11th May 2020 at 8:07 pm #23025
I have a feeding and nesting station which is visited by more than one hog most nights. I have a camera inside the feeding section but I cant distinguish which hog and how many. Some visit, eat and leave some others eat then sleep for up to an hour then leave Any ideas on how to distinguish each hog.11th May 2020 at 10:34 pm #23029
I wrote some notes a while back with tips to identify hedgehogs naturally, which you might find helpful.
Also, I’ll copy this – how to tell male from female:
You can’t reliably tell male from female by size. Some females are bigger than some males.
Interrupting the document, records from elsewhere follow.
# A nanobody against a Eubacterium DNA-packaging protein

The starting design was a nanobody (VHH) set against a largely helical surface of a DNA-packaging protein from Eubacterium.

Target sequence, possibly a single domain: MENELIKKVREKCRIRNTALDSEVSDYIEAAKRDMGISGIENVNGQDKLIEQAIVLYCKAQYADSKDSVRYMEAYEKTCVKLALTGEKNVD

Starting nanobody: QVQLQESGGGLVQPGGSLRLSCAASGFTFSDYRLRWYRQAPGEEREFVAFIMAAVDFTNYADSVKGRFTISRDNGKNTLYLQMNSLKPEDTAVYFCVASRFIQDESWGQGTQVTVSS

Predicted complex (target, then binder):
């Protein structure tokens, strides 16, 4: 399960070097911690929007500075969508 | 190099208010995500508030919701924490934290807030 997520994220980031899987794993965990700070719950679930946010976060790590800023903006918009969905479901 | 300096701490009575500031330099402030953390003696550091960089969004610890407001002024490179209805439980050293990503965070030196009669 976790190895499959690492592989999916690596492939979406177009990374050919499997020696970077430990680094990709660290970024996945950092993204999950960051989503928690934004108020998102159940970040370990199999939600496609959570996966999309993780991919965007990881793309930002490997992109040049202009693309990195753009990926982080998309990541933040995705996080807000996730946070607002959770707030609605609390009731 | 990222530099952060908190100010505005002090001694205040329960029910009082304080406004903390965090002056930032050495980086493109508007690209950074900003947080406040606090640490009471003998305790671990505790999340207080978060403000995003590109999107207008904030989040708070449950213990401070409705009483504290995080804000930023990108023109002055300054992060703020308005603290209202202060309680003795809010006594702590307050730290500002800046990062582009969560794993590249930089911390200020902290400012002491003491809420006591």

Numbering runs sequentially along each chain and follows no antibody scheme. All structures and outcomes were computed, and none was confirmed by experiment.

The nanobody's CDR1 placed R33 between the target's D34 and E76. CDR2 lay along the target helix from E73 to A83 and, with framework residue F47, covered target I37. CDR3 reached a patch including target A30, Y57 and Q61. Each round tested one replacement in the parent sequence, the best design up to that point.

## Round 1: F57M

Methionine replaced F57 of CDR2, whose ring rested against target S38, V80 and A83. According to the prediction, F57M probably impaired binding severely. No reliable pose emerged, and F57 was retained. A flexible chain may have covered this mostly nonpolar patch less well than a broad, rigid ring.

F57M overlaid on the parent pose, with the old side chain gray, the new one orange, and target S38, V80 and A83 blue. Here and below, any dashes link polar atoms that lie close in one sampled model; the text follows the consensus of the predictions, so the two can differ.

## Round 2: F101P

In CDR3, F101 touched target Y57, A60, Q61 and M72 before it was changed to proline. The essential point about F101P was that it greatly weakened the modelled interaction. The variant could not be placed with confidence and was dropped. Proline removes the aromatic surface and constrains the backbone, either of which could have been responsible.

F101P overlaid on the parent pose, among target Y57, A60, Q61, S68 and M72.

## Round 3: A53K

Males have a ‘blob’ roughly mid abdomen, about where you would expect a belly button to be, which can sometimes look a bit like a fifth appendage. So if one conveniently scratches in front of the camera and you can see that, it’s a male. You can also sometimes see underneath them on video, especially if they get up on their legs a bit, although If one is particularly furry underneath you can’t always see for certain.
You might get the opportunity to tell from their behaviour. The males circle the females during ‘courtship’ whilst the female is within the ‘circle’ and turns round and round, huffing as she goes, so that her face is roughly facing his and he is unable to get to the rear of her. This circling and huffing can continue for hours. It sometimes makes you wonder how they ever manage to produce any hoglets with all the time they waste circling!
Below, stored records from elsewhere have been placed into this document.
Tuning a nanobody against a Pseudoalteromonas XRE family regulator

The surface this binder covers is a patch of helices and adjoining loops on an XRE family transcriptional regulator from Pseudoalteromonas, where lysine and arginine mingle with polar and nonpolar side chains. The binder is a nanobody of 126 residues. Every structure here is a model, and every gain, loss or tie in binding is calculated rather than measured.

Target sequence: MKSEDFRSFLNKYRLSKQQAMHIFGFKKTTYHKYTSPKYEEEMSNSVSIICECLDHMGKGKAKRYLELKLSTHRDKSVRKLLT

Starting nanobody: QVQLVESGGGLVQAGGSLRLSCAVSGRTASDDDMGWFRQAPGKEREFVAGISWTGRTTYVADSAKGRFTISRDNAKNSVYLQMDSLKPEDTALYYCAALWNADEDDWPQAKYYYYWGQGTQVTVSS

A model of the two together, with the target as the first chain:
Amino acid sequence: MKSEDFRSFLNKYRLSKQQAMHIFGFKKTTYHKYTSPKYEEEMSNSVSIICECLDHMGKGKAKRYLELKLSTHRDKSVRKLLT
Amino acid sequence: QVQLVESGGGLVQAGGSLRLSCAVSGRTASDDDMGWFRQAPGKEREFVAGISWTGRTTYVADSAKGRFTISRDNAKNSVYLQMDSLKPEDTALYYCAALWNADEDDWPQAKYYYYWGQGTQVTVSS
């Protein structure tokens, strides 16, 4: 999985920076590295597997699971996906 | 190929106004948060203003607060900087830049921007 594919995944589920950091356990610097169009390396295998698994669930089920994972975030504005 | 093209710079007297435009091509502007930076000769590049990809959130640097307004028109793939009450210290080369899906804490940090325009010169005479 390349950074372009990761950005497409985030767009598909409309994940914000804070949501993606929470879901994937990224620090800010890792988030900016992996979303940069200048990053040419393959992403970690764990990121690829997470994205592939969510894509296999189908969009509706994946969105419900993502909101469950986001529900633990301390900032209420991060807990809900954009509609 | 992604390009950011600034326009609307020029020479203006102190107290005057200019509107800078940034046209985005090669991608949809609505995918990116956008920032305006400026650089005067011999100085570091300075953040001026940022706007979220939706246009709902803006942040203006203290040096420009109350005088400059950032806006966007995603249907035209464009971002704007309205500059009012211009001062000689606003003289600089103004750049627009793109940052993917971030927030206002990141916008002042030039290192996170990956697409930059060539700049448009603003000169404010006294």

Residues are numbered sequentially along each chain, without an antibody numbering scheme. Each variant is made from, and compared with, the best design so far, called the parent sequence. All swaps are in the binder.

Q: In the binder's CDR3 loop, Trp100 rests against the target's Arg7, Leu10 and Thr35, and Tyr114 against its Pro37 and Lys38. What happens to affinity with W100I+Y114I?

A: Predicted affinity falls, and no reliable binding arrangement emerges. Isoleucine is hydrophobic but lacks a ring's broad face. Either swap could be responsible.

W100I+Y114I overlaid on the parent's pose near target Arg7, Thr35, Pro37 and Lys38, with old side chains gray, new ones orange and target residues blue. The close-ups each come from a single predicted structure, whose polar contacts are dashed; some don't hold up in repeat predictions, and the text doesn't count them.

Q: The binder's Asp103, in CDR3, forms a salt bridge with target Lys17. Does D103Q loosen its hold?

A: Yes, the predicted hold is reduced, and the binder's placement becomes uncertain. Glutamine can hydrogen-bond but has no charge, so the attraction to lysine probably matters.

Mature females often start the circling process with a pitter patter of their feet (sometimes described as looking a bit like jig) and tend to go backwards. They huff at the same time, usually in time to the jigging. You can often hear the huffing from a fair way off and that is the sound people often used to hear before ever seeing any hogs, and wonder what what on earth it was.
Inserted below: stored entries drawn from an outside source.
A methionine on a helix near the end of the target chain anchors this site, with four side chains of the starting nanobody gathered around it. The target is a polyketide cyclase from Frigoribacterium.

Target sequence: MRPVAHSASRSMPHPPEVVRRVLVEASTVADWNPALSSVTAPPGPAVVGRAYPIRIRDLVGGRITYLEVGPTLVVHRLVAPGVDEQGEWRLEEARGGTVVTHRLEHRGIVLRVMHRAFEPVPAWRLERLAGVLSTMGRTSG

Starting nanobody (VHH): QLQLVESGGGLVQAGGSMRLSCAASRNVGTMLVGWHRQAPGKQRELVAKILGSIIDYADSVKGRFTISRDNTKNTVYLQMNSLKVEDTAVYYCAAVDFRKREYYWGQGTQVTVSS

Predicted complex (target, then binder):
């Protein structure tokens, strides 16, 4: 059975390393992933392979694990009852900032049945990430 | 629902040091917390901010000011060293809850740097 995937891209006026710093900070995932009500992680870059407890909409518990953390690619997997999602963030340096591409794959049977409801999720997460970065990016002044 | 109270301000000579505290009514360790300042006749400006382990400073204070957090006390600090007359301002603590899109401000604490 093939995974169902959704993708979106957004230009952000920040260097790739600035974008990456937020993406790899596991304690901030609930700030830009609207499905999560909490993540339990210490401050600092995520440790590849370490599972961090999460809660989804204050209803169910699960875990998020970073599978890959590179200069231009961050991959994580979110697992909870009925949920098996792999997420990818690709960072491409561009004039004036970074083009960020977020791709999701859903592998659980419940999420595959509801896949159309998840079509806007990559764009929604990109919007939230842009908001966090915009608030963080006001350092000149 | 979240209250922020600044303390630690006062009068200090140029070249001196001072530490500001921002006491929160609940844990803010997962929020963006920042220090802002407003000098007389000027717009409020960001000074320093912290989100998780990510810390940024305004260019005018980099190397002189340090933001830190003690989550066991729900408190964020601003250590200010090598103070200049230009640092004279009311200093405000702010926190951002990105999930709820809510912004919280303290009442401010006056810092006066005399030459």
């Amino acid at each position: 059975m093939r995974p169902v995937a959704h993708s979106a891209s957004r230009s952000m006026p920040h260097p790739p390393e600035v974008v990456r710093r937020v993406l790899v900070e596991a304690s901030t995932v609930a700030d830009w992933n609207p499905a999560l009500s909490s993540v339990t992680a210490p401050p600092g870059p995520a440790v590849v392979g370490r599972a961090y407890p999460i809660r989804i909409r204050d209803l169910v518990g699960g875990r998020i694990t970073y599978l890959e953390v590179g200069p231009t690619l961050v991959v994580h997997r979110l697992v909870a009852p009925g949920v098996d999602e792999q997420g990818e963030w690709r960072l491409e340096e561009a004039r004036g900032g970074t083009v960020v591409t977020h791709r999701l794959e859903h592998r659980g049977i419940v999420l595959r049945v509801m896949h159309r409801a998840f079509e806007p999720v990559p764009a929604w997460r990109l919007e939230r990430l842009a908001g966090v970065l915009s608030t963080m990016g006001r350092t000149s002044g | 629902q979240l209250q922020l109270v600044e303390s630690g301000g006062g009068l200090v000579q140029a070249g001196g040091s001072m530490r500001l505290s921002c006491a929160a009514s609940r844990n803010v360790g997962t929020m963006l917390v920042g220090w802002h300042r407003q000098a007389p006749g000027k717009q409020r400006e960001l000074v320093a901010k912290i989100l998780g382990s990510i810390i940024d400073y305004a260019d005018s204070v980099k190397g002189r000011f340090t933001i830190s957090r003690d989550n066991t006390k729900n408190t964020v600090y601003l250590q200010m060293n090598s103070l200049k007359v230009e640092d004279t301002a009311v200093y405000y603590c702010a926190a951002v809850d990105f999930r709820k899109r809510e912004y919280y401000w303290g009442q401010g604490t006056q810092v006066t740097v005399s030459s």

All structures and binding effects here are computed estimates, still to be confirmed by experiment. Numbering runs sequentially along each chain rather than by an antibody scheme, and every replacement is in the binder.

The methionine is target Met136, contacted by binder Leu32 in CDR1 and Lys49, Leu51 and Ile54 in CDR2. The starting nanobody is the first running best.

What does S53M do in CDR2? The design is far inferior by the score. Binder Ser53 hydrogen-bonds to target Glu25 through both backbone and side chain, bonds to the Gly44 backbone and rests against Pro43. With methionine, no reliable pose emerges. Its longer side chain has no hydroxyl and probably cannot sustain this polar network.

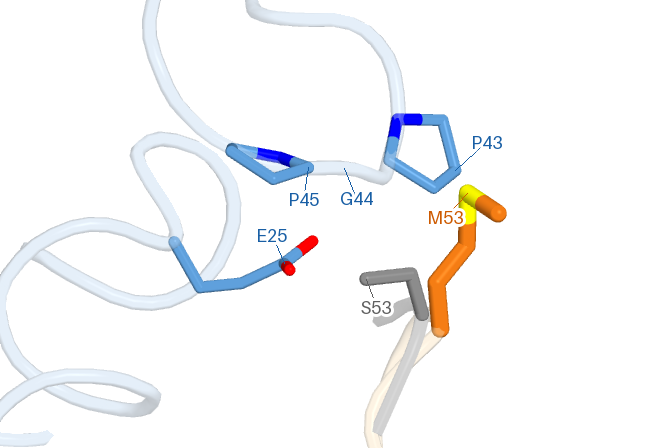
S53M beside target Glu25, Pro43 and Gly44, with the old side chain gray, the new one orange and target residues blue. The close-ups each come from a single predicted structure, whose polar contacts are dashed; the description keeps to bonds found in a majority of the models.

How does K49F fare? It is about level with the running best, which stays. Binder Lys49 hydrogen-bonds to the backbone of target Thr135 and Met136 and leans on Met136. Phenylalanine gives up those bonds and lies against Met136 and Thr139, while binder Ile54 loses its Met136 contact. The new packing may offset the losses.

The males tend to be more aggressive and roll each other up if they meet. They don’t normally roll up a female except very rarely, seemingly by mistake. The females might on occasion nudge males or other females, but not usually anywhere near as roughly as the males will. Some of that might depend a bit on the character of individual hedgehogs.
The males tend to return from hibernation earlier than the females, so that you might find that most of those around earlier in the year are males.
I hope you find some of that helpful. It can be fascinating once you start to recognise individual hedgehogs by their natural markings.
Good luck and happy hog watching!12th May 2020 at 9:03 am #23046
Thanks Nic Thats most useful. I will try and be more observant. I will reposition the feeding bowl so they face the camera when they feed.